— Faites attention !
David glissa un bras autour de la taille d’Evelyn pour l’aider à franchir un minuscule ruisseau bouillonnant qui traversait le sentier.
— Merci, murmura-t-elle en se dégageant. Il sait qu’il est une belle image. Ne te laisse pas posséder par ce visage d’archange, ma petite vieille.
Ils continuèrent de grimper en silence au milieu de chênes et d’épicéas alignés au cordeau et régulièrement espacés. Et ses dents ! Ce n’est pas vrai ! C’est une girl-scout en fleur qu’ils auraient dû charger de ce travail, pas une journaliste.
David l’observait : Pourquoi Cobb m’a-t-il choisi pour lui faire faire la visite ? se demandait-il. Tient-il en si piètre estime mon travail pour m’avoir mis sur la touche et m’avoir chargé de jouer les boy-scouts avec elle ?
Il fallait qu’il se contrôle pour que son expression ne trahisse pas sa mauvaise humeur. La visiteuse avait toutes les peines du monde à le suivre avec ses chaussures à bouts découpés. Pris d’une impulsion subite, il déclencha d’un coup de langue le communicateur inséré dans sa dernière molaire et murmura d’une voix si basse que personne ne pouvait l’entendre en dehors de l’émetteur miniature : « Evelyn Hall, arrivée la semaine dernière. Dossier, je vous prie. »
À peine eut-il fait quatre pas que la pastille réceptrice microscopique implantée derrière son oreille se mit à grésiller : « Evelyn L. Hall. Vingt-six ans. Née à Londres-Métropole. Études dans divers établissements d’État du grand Londres. Sortie de l’université polytechnique de Plymouth. Diplômée de l’école de journalisme. Documentaliste, puis reporter à l’International News Syndicate. Terminé pour la vie professionnelle. Mensurations… »

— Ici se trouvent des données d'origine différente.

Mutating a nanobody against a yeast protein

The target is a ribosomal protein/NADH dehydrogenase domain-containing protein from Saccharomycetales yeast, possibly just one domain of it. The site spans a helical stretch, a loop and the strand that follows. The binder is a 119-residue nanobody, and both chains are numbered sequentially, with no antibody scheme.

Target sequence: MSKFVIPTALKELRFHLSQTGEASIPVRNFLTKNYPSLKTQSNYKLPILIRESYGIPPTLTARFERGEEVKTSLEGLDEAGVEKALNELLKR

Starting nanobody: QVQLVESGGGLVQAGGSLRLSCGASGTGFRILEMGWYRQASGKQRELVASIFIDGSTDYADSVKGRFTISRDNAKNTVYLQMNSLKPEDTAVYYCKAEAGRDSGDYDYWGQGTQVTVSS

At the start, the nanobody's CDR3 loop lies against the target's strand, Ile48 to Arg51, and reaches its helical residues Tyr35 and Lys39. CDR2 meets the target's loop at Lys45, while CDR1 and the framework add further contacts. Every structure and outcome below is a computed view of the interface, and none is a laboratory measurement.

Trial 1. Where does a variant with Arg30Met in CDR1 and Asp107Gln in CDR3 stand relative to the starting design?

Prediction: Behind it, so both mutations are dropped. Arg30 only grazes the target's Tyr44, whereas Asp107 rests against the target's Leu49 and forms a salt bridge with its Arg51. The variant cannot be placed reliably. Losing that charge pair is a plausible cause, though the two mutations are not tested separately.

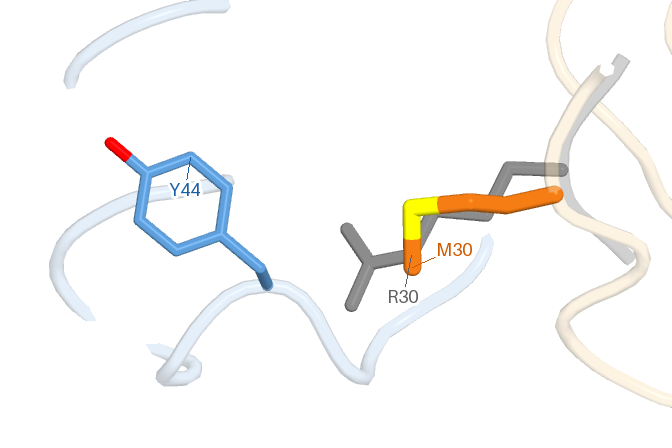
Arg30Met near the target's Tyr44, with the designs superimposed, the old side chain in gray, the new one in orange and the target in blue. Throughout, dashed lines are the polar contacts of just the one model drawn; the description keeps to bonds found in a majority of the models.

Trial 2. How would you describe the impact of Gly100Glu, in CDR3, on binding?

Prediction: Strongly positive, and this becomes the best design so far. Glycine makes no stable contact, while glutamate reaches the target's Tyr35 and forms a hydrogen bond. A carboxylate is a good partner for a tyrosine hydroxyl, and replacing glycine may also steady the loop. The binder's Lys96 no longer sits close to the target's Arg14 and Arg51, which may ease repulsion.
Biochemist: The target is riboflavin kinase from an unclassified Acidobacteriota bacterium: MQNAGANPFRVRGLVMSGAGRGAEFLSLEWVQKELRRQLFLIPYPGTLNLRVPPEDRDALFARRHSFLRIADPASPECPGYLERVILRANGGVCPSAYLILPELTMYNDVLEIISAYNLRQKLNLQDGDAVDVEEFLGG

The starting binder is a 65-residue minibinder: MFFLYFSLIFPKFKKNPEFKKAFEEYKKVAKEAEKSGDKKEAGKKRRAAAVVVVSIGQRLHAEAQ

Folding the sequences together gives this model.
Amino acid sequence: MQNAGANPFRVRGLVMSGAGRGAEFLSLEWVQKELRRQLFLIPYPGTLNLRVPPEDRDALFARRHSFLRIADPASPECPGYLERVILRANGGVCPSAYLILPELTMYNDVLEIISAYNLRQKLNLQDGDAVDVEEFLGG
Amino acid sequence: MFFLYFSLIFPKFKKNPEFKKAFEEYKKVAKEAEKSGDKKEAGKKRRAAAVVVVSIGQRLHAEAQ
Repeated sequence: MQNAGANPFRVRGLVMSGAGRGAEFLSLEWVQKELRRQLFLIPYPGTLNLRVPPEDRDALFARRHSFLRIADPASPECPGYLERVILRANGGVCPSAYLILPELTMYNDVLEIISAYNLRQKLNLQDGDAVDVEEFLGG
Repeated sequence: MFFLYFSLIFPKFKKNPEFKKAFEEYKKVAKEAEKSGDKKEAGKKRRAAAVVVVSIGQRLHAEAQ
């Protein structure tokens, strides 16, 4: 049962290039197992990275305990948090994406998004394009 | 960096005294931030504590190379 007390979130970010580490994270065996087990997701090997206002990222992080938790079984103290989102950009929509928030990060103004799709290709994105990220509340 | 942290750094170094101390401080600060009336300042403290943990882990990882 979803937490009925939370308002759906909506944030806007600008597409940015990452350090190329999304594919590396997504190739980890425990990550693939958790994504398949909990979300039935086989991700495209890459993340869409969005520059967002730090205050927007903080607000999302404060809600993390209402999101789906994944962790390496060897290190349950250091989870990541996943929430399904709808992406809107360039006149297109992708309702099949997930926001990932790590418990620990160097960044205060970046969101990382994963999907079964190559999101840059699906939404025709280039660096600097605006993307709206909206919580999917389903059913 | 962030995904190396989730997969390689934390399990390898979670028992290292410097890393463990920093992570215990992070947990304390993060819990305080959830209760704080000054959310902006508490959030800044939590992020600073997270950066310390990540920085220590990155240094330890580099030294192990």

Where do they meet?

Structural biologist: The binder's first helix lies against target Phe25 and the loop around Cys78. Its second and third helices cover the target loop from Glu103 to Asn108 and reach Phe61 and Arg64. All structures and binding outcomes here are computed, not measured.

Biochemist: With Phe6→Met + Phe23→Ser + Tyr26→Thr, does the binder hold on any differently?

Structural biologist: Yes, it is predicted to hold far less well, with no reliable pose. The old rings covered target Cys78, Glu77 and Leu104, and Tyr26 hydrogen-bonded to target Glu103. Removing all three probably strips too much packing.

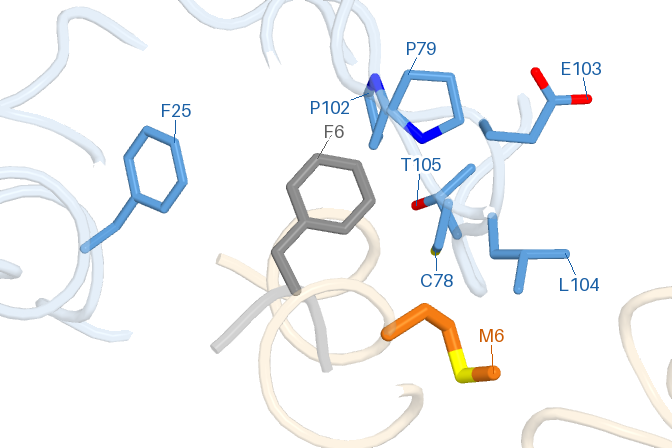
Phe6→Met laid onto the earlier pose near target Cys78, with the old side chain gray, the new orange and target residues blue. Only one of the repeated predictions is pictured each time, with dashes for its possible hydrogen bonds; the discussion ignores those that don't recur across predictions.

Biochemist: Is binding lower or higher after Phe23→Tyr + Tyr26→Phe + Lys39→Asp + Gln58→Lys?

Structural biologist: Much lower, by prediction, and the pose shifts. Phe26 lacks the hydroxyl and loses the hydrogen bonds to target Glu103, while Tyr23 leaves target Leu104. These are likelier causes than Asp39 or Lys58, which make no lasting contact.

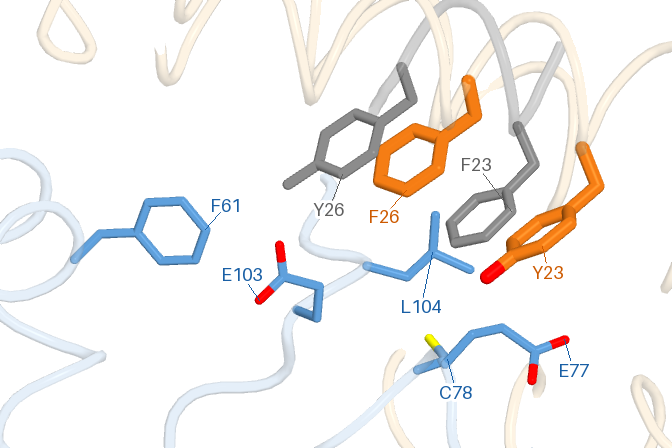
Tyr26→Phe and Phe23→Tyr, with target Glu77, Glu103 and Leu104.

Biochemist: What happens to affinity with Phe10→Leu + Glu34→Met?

David coupa l’ordinateur d’un nouveau coup de langue. Les renseignements d’état civil ne l’intéressaient pas. Il lui suffisait de la voir. Elle était presque aussi grande que lui — un mètre soixante-quinze — et on devinait à sa silhouette épanouie et bien étoffée qu’elle menait un combat constant contre les kilos.